**EXERCISE DIRECTIONS**.
Whenever a line in the material below includes "shown", copy that line.

**MATERIAL PROVIDED**.
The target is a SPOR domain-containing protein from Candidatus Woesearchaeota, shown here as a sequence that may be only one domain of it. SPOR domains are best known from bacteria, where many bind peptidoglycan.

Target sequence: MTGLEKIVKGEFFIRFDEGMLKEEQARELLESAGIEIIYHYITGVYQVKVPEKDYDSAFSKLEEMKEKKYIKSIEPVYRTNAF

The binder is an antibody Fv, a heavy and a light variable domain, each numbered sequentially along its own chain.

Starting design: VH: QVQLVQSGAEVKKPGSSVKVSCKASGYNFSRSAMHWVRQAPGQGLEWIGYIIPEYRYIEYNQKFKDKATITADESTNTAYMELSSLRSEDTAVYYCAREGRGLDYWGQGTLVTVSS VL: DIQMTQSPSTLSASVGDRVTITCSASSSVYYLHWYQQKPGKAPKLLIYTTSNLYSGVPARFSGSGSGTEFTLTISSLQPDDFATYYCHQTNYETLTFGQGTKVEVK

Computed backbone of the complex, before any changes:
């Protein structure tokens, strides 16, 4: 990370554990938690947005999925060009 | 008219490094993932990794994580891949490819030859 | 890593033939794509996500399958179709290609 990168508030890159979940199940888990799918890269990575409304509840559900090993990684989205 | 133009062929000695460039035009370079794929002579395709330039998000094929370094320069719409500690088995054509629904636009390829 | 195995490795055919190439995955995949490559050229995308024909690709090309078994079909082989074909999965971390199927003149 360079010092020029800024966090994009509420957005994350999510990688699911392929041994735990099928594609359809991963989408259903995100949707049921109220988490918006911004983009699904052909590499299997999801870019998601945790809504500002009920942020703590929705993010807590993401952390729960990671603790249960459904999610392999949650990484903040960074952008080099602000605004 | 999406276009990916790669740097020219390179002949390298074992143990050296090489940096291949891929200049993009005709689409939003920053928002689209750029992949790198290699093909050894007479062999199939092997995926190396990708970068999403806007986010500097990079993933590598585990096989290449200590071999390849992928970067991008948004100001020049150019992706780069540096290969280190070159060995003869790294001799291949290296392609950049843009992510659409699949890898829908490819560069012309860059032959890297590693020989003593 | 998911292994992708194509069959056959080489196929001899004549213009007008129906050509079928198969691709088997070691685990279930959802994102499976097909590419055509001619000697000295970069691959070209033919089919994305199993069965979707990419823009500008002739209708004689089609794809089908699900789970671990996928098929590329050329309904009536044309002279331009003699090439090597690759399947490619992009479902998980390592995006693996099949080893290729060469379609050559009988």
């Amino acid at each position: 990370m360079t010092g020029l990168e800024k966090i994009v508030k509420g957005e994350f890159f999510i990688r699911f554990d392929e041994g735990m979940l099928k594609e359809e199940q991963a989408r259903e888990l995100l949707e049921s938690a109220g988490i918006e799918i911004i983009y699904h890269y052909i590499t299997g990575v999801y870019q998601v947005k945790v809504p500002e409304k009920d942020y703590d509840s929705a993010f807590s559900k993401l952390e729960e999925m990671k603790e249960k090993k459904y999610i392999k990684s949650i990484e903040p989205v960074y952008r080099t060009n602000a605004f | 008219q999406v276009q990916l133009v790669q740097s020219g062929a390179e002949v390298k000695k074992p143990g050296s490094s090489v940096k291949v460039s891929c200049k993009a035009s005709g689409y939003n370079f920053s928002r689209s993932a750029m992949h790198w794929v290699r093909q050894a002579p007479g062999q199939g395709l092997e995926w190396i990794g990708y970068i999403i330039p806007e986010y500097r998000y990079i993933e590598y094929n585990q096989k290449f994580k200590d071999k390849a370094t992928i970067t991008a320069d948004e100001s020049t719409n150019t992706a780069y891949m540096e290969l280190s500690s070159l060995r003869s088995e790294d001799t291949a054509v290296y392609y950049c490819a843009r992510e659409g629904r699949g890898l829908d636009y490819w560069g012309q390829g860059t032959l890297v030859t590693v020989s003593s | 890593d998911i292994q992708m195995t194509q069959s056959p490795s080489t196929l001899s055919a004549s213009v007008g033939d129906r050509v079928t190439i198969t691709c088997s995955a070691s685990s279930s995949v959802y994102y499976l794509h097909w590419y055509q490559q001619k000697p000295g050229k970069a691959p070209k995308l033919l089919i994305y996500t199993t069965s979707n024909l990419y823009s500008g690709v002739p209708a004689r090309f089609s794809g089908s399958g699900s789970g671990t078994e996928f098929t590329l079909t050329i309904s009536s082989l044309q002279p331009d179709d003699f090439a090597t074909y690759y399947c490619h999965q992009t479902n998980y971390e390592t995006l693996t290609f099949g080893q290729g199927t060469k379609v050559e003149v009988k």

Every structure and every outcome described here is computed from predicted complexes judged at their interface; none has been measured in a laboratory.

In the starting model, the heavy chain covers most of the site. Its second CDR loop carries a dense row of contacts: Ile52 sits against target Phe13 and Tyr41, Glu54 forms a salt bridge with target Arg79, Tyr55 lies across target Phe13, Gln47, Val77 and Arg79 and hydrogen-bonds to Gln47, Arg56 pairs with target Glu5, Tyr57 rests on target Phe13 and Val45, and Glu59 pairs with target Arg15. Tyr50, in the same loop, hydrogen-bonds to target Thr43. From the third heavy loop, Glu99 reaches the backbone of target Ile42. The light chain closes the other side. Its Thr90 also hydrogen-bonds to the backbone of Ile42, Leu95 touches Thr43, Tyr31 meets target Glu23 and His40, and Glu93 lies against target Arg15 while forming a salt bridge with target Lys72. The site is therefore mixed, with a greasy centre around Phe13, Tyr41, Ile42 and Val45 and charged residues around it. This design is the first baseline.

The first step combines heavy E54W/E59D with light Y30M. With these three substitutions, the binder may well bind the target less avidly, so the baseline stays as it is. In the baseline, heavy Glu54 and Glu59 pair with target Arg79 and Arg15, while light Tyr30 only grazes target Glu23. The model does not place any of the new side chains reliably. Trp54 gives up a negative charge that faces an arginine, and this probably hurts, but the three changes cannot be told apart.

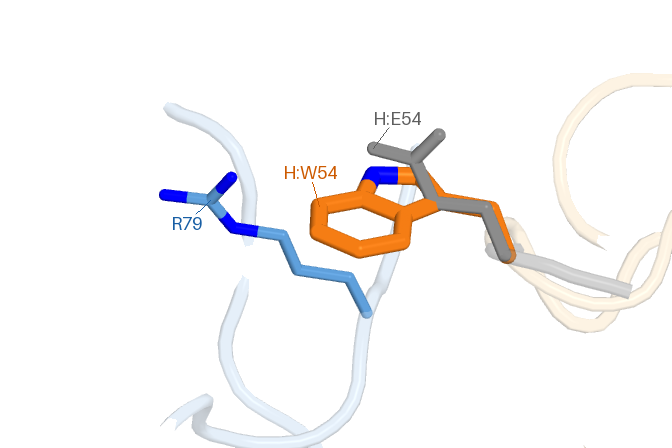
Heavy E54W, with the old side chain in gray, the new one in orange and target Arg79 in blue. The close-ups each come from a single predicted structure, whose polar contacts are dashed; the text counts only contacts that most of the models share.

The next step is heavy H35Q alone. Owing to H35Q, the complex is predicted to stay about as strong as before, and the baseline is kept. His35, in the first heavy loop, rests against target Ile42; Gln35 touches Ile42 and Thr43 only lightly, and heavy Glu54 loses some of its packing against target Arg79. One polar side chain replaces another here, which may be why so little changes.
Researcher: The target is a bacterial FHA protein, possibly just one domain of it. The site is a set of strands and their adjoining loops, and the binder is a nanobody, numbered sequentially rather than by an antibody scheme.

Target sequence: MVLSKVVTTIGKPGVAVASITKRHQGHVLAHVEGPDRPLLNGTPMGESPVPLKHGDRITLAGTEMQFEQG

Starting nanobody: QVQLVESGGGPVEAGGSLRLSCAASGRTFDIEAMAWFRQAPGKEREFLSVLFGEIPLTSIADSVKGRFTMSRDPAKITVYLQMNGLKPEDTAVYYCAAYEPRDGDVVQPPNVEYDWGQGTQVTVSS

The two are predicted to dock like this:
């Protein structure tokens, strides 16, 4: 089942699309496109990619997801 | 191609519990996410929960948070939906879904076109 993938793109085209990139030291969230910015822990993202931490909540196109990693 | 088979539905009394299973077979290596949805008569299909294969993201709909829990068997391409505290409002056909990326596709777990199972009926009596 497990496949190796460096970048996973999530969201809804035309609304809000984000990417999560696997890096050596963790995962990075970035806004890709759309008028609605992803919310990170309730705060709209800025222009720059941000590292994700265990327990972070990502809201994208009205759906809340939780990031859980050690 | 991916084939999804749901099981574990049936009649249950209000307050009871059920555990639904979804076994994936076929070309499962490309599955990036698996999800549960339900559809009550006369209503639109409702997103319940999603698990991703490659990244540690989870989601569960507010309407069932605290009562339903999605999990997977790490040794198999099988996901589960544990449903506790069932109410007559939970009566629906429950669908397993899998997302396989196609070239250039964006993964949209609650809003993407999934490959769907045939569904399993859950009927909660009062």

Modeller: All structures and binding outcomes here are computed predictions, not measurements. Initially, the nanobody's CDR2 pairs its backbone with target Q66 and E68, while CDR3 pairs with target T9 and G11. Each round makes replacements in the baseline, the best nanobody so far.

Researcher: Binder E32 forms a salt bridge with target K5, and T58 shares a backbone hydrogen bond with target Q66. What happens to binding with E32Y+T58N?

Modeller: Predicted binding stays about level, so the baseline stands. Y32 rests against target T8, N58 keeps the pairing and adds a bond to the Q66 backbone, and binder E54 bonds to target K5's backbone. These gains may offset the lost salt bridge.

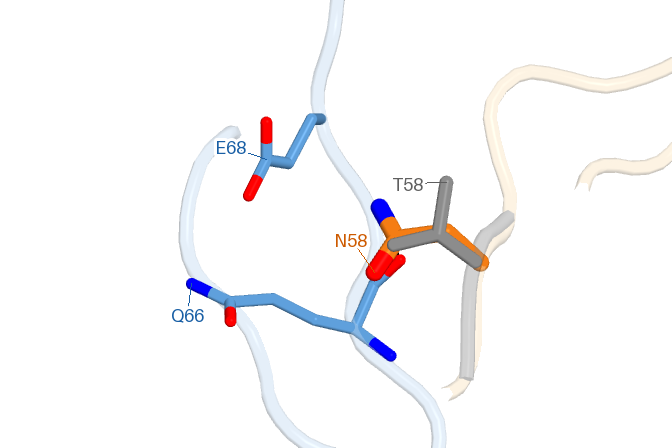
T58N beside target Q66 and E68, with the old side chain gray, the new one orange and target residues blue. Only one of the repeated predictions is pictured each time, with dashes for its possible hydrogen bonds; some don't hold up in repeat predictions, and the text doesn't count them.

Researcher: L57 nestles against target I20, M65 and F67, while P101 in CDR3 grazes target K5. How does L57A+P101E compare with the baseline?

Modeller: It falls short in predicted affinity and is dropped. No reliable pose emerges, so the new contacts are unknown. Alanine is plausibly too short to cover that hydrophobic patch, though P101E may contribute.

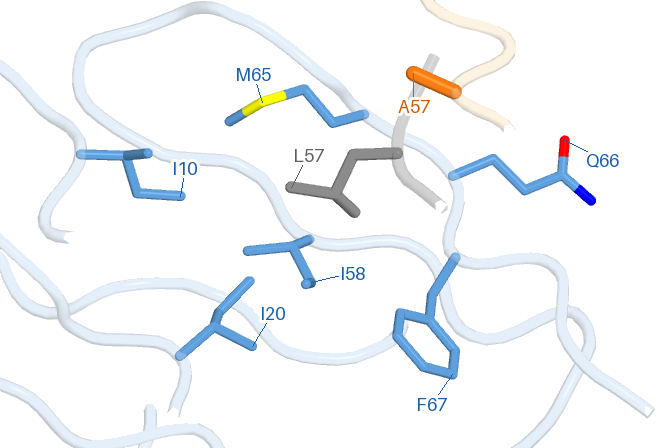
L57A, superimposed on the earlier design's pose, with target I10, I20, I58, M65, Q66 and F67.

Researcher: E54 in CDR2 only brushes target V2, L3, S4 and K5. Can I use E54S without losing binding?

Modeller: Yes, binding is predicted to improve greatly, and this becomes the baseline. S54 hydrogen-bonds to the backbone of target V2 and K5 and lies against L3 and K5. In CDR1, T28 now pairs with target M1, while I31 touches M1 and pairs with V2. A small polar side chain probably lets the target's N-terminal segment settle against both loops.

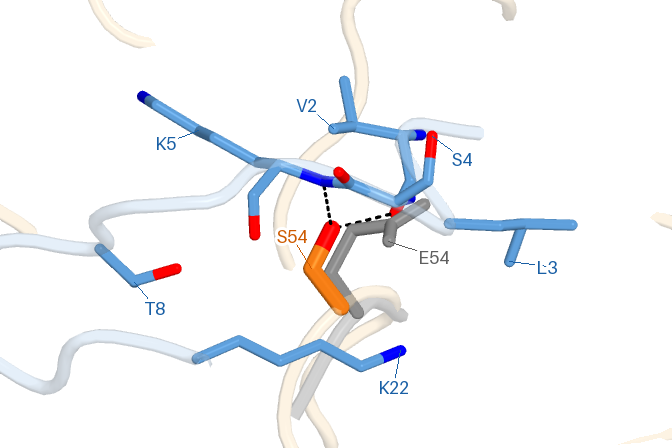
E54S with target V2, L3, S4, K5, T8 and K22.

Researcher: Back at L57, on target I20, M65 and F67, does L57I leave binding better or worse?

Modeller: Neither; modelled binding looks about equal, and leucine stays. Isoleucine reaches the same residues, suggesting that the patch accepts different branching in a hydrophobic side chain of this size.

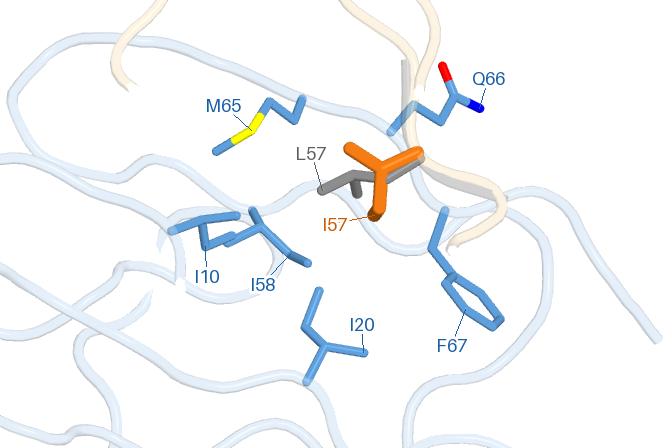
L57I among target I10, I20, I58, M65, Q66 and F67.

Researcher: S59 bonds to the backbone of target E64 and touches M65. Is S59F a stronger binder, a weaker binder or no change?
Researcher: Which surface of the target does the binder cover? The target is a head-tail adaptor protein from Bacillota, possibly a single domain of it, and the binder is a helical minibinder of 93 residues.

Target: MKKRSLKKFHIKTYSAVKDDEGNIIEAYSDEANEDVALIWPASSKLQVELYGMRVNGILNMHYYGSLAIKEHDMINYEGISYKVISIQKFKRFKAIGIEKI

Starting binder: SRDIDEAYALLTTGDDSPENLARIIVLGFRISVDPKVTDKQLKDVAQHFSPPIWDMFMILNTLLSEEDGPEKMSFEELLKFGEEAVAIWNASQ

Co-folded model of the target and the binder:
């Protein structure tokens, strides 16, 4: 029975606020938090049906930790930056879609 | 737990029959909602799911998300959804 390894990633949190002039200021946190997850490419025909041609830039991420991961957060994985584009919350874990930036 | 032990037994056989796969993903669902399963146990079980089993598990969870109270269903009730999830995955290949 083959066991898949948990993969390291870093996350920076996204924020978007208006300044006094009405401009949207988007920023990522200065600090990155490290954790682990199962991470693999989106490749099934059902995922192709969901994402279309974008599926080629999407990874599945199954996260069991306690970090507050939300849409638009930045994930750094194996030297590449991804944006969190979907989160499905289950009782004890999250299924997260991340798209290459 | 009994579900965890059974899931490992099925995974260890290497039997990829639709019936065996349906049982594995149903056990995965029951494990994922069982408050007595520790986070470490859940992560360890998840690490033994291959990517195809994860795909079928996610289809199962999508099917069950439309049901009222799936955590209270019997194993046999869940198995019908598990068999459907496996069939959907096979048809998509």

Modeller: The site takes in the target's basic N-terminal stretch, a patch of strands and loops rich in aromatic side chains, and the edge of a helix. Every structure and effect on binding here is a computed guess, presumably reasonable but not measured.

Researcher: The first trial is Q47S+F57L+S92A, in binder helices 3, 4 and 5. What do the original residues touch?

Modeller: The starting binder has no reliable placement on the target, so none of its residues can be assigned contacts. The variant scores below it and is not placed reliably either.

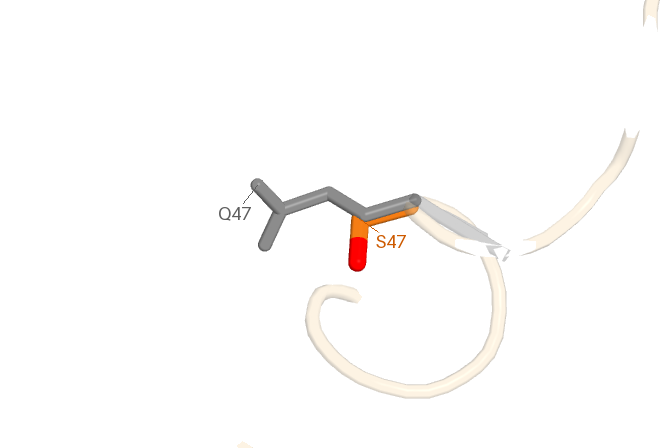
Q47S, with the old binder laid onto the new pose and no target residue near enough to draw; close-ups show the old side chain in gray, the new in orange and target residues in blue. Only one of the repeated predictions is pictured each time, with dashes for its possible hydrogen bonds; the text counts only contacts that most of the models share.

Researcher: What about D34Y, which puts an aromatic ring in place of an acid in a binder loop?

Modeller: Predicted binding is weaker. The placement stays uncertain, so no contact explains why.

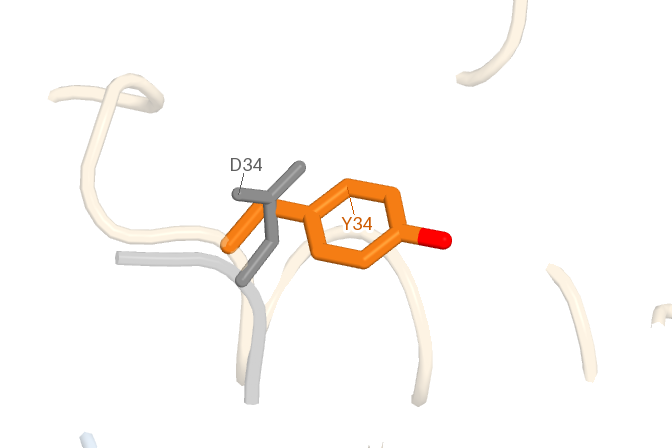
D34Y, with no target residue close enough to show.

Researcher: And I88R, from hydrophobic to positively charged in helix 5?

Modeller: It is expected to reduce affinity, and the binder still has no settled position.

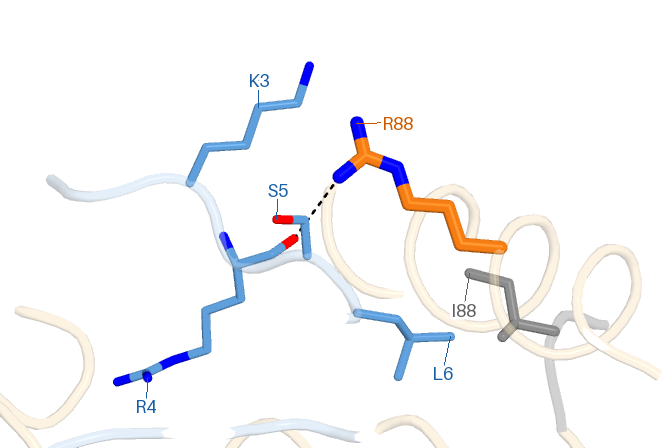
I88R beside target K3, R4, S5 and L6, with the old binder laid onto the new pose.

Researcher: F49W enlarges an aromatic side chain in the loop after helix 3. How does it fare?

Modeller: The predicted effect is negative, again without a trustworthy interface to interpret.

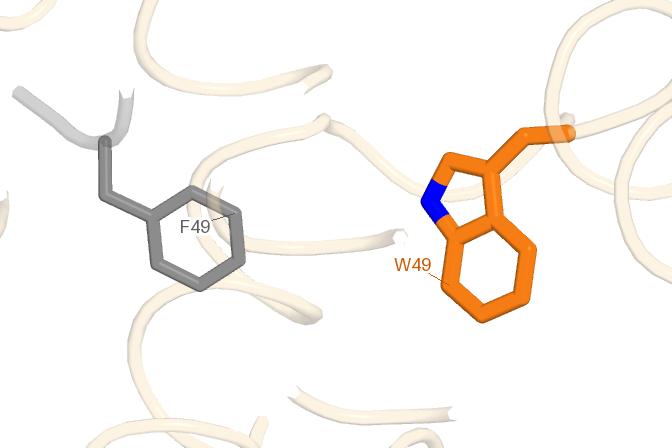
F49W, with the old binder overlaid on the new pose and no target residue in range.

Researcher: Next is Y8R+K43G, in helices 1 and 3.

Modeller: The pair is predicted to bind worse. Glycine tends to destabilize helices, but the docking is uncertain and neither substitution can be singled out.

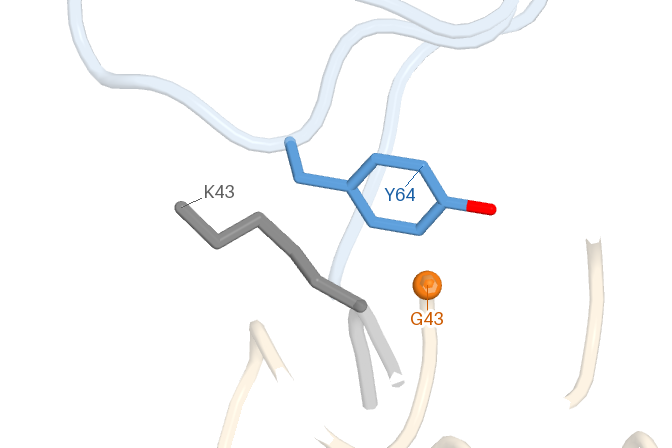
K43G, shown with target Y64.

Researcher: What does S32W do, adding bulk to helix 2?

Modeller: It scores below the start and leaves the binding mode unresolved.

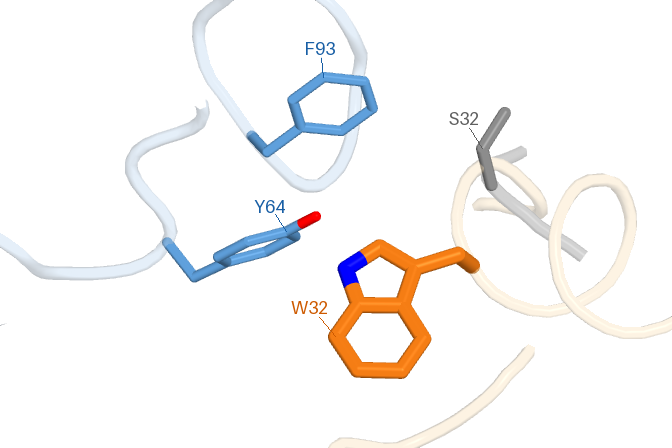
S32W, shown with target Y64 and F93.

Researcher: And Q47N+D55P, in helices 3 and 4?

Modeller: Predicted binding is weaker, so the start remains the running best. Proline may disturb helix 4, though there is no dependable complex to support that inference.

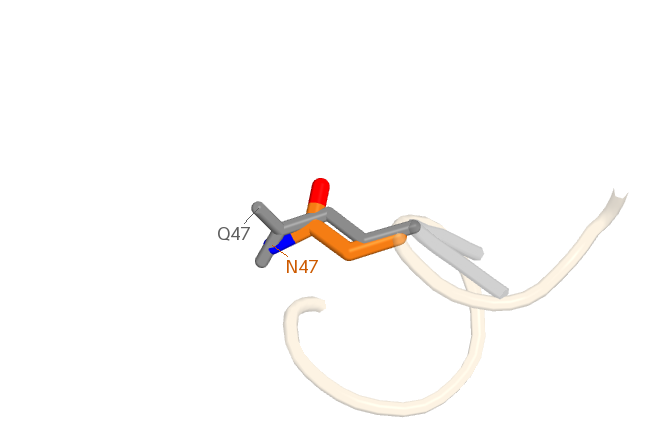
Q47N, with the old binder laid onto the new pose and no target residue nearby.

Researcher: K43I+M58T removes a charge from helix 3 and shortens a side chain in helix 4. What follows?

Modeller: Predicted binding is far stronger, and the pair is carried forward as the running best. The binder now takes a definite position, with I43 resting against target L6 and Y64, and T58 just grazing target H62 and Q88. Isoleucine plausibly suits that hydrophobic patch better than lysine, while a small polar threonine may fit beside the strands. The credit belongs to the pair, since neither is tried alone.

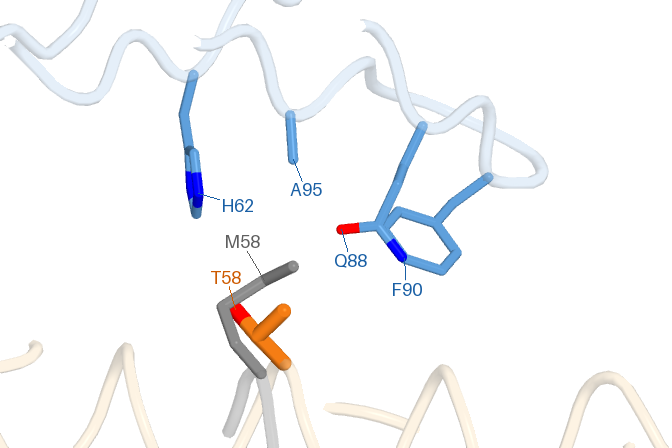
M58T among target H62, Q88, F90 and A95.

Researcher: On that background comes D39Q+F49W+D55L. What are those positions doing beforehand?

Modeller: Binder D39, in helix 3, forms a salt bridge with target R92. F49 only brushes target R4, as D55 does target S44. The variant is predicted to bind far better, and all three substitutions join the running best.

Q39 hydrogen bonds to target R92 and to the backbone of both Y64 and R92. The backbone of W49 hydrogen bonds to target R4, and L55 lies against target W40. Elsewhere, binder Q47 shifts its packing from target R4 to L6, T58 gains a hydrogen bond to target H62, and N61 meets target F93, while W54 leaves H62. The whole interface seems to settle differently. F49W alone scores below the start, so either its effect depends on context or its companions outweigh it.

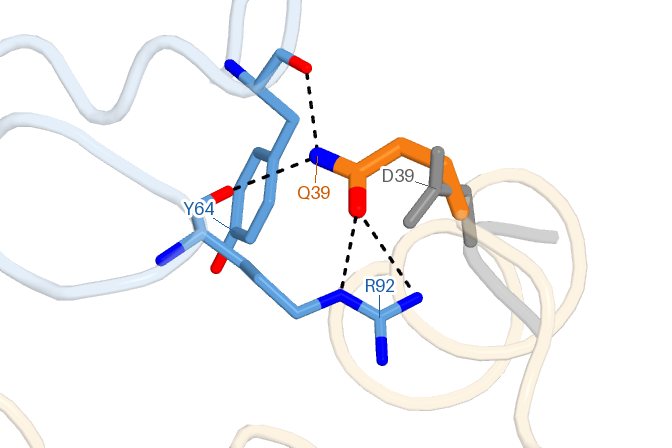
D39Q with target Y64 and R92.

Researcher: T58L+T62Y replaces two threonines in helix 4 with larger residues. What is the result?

**WRITTEN ANSWER**.
The target is a SPOR domain-containing protein from Candidatus Woesearchaeota, shown here as a sequence that may be only one domain of it. SPOR domains are best known from bacteria, where many bind peptidoglycan.
K43G, shown with target Y64.
S32W, shown with target Y64 and F93.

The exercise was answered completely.